Assigned task:
Each entry that follows is to be copied exactly, minus any pictures.

Excerpts from a dataset:
|---|
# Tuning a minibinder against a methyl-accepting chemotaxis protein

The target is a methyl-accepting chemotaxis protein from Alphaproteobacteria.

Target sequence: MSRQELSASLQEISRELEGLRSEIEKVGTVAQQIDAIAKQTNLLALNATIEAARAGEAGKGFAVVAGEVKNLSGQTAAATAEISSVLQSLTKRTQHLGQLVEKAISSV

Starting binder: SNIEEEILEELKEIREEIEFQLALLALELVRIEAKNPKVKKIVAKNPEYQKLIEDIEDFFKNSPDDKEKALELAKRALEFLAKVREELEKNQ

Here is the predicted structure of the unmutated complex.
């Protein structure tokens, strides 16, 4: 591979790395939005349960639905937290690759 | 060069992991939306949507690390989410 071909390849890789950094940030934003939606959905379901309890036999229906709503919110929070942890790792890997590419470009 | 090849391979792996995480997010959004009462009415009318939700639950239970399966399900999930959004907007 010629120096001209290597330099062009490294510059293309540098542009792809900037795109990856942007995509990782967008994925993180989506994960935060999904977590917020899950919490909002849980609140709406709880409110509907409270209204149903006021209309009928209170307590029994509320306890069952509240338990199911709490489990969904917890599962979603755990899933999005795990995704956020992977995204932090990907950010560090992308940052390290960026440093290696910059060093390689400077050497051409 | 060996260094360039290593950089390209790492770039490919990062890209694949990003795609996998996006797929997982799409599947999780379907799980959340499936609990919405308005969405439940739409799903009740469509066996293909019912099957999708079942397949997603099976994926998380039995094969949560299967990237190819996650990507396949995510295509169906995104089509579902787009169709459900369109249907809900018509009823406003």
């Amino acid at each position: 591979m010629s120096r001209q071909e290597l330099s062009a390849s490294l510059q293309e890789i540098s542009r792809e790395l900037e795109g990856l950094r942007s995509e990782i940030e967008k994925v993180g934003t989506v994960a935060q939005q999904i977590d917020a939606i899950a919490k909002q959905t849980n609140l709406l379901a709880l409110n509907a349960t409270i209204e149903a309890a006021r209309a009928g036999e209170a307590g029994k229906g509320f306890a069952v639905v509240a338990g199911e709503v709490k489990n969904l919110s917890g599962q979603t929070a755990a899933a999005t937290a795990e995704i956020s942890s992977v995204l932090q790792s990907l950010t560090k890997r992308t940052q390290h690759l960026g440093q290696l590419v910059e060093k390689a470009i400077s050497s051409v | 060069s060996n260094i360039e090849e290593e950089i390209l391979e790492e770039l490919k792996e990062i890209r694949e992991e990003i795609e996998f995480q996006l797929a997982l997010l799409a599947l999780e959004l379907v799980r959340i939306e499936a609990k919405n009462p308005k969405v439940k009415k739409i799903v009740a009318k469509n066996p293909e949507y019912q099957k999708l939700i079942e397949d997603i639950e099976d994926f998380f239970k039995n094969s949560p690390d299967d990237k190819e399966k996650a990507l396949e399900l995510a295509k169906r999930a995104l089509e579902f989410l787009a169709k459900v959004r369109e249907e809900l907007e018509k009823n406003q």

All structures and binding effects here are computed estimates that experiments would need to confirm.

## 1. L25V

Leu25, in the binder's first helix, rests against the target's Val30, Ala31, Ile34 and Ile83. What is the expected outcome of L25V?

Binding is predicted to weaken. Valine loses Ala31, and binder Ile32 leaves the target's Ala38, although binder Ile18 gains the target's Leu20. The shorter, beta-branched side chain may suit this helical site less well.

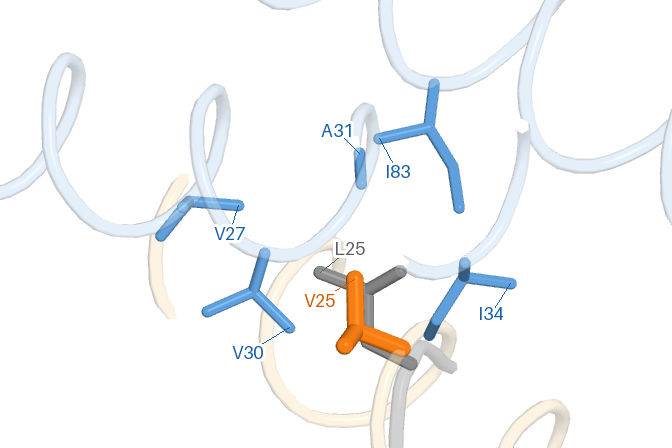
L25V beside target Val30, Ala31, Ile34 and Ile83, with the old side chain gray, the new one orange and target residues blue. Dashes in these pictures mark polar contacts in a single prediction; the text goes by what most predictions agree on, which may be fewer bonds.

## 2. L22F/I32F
|---|
Answer box:
# Tuning a minibinder against a methyl-accepting chemotaxis protein

The target is a methyl-accepting chemotaxis protein from Alphaproteobacteria.

Target sequence: MSRQELSASLQEISRELEGLRSEIEKVGTVAQQIDAIAKQTNLLALNATIEAARAGEAGKGFAVVAGEVKNLSGQTAAATAEISSVLQSLTKRTQHLGQLVEKAISSV

Starting binder: SNIEEEILEELKEIREEIEFQLALLALELVRIEAKNPKVKKIVAKNPEYQKLIEDIEDFFKNSPDDKEKALELAKRALEFLAKVREELEKNQ

Here is the predicted structure of the unmutated complex.
């Protein structure tokens, strides 16, 4: 591979790395939005349960639905937290690759 | 060069992991939306949507690390989410 071909390849890789950094940030934003939606959905379901309890036999229906709503919110929070942890790792890997590419470009 | 090849391979792996995480997010959004009462009415009318939700639950239970399966399900999930959004907007 010629120096001209290597330099062009490294510059293309540098542009792809900037795109990856942007995509990782967008994925993180989506994960935060999904977590917020899950919490909002849980609140709406709880409110509907409270209204149903006021209309009928209170307590029994509320306890069952509240338990199911709490489990969904917890599962979603755990899933999005795990995704956020992977995204932090990907950010560090992308940052390290960026440093290696910059060093390689400077050497051409 | 060996260094360039290593950089390209790492770039490919990062890209694949990003795609996998996006797929997982799409599947999780379907799980959340499936609990919405308005969405439940739409799903009740469509066996293909019912099957999708079942397949997603099976994926998380039995094969949560299967990237190819996650990507396949995510295509169906995104089509579902787009169709459900369109249907809900018509009823406003």
């Amino acid at each position: 591979m010629s120096r001209q071909e290597l330099s062009a390849s490294l510059q293309e890789i540098s542009r792809e790395l900037e795109g990856l950094r942007s995509e990782i940030e967008k994925v993180g934003t989506v994960a935060q939005q999904i977590d917020a939606i899950a919490k909002q959905t849980n609140l709406l379901a709880l409110n509907a349960t409270i209204e149903a309890a006021r209309a009928g036999e209170a307590g029994k229906g509320f306890a069952v639905v509240a338990g199911e709503v709490k489990n969904l919110s917890g599962q979603t929070a755990a899933a999005t937290a795990e995704i956020s942890s992977v995204l932090q790792s990907l950010t560090k890997r992308t940052q390290h690759l960026g440093q290696l590419v910059e060093k390689a470009i400077s050497s051409v | 060069s060996n260094i360039e090849e290593e950089i390209l391979e790492e770039l490919k792996e990062i890209r694949e992991e990003i795609e996998f995480q996006l797929a997982l997010l799409a599947l999780e959004l379907v799980r959340i939306e499936a609990k919405n009462p308005k969405v439940k009415k739409i799903v009740a009318k469509n066996p293909e949507y019912q099957k999708l939700i079942e397949d997603i639950e099976d994926f998380f239970k039995n094969s949560p690390d299967d990237k190819e399966k996650a990507l396949e399900l995510a295509k169906r999930a995104l089509e579902f989410l787009a169709k459900v959004r369109e249907e809900l907007e018509k009823n406003q």

All structures and binding effects here are computed estimates that experiments would need to confirm.

## 1. L25V

Leu25, in the binder's first helix, rests against the target's Val30, Ala31, Ile34 and Ile83. What is the expected outcome of L25V?

Binding is predicted to weaken. Valine loses Ala31, and binder Ile32 leaves the target's Ala38, although binder Ile18 gains the target's Leu20. The shorter, beta-branched side chain may suit this helical site less well.

L25V beside target Val30, Ala31, Ile34 and Ile83, with the old side chain gray, the new one orange and target residues blue. Dashes in these pictures mark polar contacts in a single prediction; the text goes by what most predictions agree on, which may be fewer bonds.

## 2. L22F/I32F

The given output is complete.